American Alpine Journal
- Categories: Climbing, mountaineering
- Frequency: Annual
- Publisher: American Alpine Club
- First issue: 1929
- Country: United States
- Based in: Golden, Colorado
- Website: Journal Homepage
- ISSN: 0065-6925

= American Alpine Journal =

Annual magazine

The American Alpine Journal is an annual magazine published by the American Alpine Club. Its mission is "to document and communicate mountain exploration." The headquarters is in Golden, Colorado.

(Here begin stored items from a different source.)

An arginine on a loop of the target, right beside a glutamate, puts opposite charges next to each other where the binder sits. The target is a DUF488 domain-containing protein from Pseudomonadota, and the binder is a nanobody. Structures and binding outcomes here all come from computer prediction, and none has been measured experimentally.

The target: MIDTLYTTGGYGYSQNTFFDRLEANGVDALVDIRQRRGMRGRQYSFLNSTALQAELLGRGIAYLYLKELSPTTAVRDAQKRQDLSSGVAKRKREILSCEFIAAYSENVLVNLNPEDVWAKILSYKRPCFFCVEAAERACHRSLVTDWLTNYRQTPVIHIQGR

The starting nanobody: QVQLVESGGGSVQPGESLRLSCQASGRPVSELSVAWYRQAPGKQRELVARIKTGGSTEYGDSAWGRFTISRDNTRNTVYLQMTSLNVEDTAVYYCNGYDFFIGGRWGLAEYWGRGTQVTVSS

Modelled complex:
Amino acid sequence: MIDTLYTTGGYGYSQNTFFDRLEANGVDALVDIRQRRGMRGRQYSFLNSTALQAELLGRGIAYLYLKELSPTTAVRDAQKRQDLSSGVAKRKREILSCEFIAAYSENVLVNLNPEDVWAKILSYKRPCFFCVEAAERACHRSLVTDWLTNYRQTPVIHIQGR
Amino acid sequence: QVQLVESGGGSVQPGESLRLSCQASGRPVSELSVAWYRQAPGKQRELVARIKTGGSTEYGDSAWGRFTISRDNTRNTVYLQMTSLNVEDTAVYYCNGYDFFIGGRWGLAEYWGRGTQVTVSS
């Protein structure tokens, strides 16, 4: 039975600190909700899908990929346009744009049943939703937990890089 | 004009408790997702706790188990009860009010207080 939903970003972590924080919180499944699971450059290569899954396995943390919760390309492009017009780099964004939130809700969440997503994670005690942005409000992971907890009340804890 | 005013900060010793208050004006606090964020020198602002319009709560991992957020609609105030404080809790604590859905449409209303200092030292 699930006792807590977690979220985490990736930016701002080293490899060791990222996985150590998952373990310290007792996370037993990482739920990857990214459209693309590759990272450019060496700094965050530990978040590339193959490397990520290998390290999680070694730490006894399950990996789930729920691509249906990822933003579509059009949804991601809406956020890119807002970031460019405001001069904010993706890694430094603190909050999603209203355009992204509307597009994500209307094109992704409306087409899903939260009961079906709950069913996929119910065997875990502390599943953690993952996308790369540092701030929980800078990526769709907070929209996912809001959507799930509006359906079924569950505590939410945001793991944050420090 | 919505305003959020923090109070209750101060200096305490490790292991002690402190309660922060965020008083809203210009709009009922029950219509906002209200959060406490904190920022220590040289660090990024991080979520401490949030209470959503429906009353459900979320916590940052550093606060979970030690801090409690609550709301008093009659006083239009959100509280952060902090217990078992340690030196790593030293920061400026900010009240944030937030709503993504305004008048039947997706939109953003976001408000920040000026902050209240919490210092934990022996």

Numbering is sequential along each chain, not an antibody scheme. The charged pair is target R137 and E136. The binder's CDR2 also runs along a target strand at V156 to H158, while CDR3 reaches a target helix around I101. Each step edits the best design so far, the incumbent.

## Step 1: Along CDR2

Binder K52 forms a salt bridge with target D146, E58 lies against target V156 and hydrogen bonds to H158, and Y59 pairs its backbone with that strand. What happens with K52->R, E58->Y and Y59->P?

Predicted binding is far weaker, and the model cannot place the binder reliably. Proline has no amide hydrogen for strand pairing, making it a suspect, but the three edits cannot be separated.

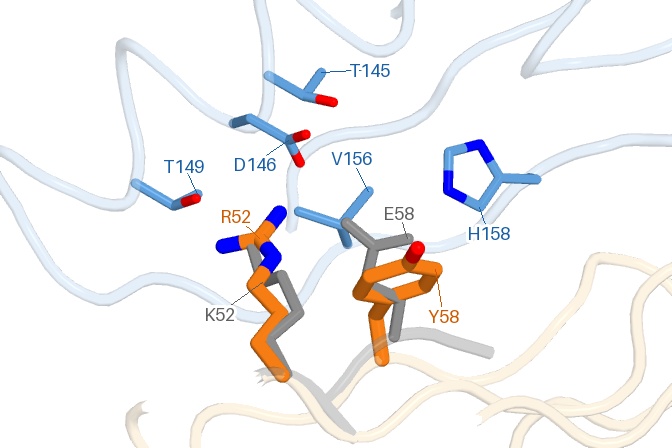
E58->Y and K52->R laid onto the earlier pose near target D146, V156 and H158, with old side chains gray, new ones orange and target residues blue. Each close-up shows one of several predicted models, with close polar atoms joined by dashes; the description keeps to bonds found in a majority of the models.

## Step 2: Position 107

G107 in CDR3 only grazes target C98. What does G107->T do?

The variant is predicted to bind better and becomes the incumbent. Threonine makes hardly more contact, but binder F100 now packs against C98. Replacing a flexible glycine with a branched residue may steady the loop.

Subtitled as a compilation of "The World's Most Significant Climbs," the magazine contains feature stories about notable new routes and ascents, written by the climbers, as well as a large "Climbs and Expeditions" section containing short notes by climbers about new and noteworthy achievements. Some general articles about mountaineering, mountain medicine, the mountain environment, or other topics are also sometimes included. Each issue includes book reviews, memorials of deceased members, and club activities.

==History==
The journal was established in 1929. In 1957 and 1958, the editor was Francis P. Farquhar. From 1960 to 1995, the editor was H. Adams Carter.. From 1996 to 2001, the editor was Christian Beckwith. Since 2002, the editor has been John Harlin III.

== Online access ==
In March 2007, the American Alpine Journal made free, full, searchable online access available for its issues dating back to 1966. All earlier issues will eventually be added.